[Saved data entries]
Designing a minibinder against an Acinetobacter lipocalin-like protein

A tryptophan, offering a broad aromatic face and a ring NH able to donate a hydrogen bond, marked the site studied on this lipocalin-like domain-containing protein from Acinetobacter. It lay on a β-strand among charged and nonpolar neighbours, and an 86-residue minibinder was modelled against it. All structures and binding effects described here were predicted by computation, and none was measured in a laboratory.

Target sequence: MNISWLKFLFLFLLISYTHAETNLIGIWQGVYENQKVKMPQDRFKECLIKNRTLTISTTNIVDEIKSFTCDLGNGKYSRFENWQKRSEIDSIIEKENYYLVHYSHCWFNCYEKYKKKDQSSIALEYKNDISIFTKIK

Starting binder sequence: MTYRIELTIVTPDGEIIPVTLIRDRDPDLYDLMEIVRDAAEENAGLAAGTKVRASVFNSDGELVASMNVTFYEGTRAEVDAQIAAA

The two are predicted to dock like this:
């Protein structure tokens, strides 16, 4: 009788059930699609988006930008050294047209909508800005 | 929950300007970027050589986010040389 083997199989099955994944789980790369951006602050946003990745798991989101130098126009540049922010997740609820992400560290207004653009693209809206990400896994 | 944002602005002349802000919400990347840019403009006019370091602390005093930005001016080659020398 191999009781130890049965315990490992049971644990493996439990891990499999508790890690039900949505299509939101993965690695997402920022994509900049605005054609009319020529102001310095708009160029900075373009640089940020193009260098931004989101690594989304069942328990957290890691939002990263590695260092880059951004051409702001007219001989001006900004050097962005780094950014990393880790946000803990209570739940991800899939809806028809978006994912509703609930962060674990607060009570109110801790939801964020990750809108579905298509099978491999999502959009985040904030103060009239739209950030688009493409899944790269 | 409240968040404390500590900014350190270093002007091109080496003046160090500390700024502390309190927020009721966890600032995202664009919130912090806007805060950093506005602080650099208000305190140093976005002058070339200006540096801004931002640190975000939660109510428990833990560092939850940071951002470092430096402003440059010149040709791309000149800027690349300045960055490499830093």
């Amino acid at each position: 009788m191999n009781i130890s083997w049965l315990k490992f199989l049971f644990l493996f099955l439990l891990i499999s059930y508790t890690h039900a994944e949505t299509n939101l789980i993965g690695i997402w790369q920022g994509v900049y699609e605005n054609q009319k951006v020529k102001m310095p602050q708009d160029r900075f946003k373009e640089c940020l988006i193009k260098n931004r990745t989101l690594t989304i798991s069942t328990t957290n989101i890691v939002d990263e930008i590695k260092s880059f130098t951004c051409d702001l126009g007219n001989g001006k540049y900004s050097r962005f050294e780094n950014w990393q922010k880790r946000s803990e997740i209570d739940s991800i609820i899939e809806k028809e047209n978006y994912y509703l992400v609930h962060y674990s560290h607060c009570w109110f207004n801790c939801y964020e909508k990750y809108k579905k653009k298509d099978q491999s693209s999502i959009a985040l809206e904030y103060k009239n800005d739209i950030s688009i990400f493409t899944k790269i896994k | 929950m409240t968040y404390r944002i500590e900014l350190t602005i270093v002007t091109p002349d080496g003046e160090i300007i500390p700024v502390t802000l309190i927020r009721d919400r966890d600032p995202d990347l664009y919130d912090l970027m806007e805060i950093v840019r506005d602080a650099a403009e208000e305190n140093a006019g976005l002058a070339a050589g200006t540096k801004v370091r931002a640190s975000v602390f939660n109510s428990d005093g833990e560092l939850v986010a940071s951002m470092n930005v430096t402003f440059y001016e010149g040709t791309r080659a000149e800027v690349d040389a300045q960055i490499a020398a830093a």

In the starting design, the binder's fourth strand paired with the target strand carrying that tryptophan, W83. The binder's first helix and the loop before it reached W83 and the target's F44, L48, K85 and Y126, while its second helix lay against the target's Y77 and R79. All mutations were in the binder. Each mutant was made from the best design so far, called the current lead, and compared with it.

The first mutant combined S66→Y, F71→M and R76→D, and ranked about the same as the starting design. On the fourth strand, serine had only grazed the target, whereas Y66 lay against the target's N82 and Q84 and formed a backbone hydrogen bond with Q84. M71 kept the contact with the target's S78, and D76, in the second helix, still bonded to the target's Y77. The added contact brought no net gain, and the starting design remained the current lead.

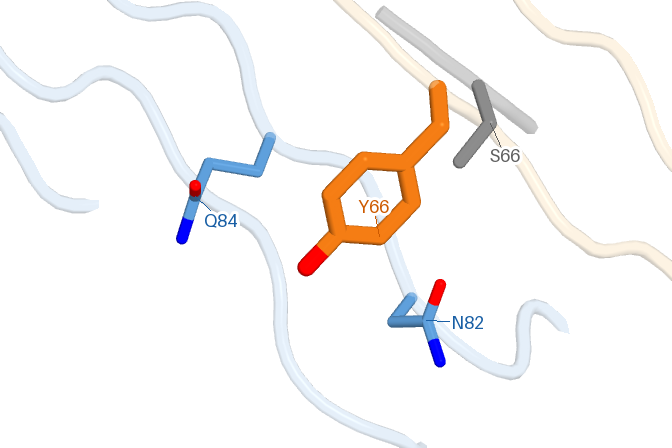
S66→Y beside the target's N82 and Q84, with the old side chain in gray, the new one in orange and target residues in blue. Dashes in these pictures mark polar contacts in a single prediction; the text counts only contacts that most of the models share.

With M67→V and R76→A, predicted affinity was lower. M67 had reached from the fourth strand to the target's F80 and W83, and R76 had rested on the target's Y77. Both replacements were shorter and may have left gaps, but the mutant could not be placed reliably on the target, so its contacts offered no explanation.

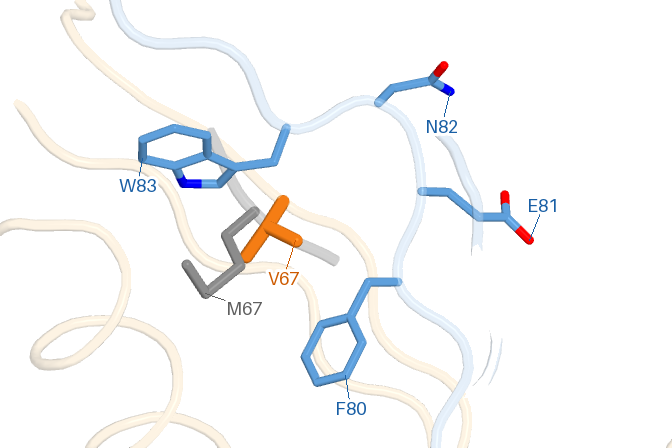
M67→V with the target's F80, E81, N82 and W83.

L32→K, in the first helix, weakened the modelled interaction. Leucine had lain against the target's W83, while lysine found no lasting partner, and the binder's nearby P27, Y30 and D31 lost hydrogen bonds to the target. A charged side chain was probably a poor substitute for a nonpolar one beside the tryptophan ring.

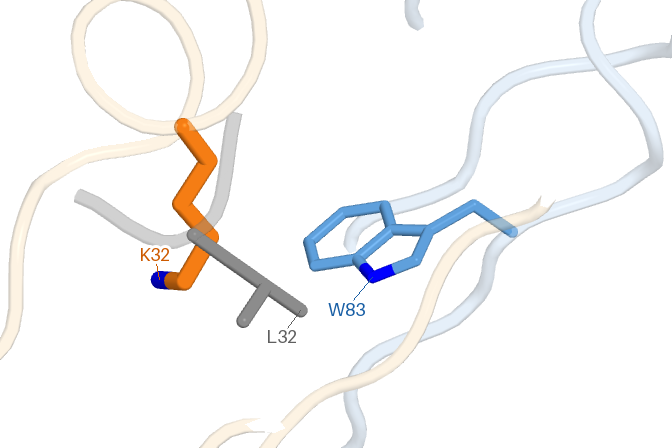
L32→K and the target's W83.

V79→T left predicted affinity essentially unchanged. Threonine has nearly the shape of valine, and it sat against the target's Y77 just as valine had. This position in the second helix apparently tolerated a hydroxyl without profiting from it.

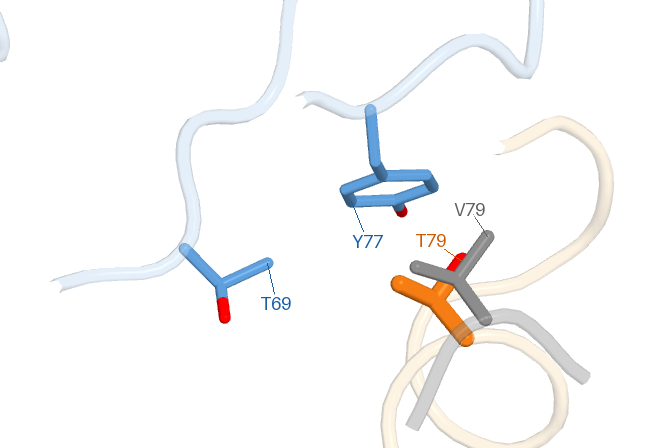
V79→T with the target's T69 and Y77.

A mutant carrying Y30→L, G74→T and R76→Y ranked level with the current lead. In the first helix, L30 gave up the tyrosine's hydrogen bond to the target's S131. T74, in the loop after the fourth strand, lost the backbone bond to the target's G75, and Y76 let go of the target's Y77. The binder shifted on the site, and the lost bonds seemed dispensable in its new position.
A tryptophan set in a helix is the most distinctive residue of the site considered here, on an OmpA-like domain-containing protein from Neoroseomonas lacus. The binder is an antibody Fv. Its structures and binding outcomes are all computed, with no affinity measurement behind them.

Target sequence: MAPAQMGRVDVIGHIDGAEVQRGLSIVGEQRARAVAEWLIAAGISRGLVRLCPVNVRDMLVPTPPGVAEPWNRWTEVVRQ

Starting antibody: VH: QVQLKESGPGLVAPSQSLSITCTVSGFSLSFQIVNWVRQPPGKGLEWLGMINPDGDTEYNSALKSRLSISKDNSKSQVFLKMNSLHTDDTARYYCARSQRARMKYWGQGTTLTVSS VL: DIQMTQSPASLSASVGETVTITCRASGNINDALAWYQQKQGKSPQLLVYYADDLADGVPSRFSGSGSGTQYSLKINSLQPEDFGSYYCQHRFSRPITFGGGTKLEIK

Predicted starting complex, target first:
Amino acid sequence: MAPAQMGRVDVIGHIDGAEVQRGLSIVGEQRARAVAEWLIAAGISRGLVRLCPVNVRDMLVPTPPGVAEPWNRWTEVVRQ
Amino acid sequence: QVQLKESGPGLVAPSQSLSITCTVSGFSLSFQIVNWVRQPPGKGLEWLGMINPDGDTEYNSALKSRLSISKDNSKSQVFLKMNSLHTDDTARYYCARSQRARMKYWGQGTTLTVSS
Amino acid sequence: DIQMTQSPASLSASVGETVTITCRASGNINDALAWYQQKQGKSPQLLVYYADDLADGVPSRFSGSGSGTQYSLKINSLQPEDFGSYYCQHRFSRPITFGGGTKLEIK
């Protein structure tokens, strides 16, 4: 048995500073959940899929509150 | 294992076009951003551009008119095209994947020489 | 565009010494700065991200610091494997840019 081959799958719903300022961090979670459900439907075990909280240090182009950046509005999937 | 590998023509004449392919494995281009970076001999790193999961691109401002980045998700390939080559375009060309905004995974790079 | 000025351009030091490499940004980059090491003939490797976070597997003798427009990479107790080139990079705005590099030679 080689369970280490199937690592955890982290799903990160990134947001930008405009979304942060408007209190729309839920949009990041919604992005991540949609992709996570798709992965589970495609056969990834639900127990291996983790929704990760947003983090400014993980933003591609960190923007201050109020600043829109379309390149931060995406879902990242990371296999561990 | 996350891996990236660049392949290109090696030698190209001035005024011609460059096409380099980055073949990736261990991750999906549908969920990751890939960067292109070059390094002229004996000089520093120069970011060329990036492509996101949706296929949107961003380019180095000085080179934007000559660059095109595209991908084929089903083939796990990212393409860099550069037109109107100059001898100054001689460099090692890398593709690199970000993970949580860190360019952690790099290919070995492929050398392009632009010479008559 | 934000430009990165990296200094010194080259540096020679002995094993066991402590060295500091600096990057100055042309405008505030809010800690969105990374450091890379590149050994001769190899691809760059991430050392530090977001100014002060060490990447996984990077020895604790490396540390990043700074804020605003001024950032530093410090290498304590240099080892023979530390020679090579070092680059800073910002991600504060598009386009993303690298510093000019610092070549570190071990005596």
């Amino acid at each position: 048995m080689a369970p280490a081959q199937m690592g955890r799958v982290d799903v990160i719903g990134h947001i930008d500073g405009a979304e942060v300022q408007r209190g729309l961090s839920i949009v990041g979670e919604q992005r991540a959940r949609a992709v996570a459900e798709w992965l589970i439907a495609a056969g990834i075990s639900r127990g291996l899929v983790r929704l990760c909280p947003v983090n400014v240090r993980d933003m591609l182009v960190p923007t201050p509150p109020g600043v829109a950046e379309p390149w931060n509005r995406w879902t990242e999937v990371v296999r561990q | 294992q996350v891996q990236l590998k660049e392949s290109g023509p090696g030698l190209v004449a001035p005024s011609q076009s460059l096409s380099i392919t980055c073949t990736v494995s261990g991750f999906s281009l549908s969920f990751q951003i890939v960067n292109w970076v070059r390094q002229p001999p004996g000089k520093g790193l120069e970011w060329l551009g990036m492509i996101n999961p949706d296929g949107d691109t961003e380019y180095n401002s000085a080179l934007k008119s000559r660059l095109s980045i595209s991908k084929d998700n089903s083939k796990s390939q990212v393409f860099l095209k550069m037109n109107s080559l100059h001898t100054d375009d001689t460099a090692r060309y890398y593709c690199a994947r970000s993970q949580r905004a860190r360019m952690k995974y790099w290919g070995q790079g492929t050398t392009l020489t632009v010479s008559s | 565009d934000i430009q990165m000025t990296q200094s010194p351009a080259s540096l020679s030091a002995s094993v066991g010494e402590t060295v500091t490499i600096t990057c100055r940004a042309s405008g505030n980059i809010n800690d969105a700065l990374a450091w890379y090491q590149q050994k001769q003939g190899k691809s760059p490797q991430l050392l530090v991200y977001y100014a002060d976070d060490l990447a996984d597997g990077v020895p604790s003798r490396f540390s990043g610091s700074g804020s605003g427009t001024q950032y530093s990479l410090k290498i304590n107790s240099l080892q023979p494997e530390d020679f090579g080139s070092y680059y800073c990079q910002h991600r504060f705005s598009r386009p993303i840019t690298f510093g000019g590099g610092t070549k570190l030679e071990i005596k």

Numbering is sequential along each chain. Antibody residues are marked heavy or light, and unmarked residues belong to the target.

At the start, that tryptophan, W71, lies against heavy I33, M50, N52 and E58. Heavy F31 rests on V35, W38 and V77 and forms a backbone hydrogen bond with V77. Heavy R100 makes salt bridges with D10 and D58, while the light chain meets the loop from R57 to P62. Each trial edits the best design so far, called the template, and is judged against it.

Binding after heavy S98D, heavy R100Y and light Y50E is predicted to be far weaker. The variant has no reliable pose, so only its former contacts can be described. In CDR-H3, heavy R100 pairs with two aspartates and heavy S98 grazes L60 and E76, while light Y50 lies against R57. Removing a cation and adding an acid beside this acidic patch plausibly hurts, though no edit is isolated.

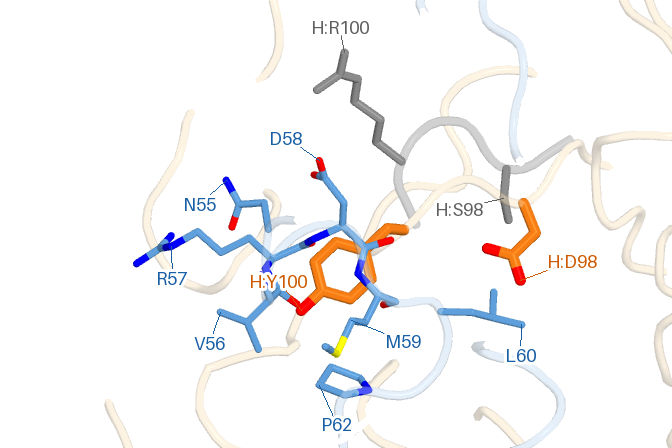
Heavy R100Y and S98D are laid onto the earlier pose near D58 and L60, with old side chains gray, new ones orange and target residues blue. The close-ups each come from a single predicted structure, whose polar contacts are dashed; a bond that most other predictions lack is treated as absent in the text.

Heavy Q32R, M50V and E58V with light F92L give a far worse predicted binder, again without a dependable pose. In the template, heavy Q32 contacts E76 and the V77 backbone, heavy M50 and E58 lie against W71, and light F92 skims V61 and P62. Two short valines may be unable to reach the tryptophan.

What is required
Copy only what runs above from the line containing "The first mutant" through the line containing "L32→K and the target's W83.", exactly. Leave out the pictures.

Answer to the problem
The first mutant combined S66→Y, F71→M and R76→D, and ranked about the same as the starting design. On the fourth strand, serine had only grazed the target, whereas Y66 lay against the target's N82 and Q84 and formed a backbone hydrogen bond with Q84. M71 kept the contact with the target's S78, and D76, in the second helix, still bonded to the target's Y77. The added contact brought no net gain, and the starting design remained the current lead.

S66→Y beside the target's N82 and Q84, with the old side chain in gray, the new one in orange and target residues in blue. Dashes in these pictures mark polar contacts in a single prediction; the text counts only contacts that most of the models share.

With M67→V and R76→A, predicted affinity was lower. M67 had reached from the fourth strand to the target's F80 and W83, and R76 had rested on the target's Y77. Both replacements were shorter and may have left gaps, but the mutant could not be placed reliably on the target, so its contacts offered no explanation.

M67→V with the target's F80, E81, N82 and W83.

L32→K, in the first helix, weakened the modelled interaction. Leucine had lain against the target's W83, while lysine found no lasting partner, and the binder's nearby P27, Y30 and D31 lost hydrogen bonds to the target. A charged side chain was probably a poor substitute for a nonpolar one beside the tryptophan ring.

L32→K and the target's W83.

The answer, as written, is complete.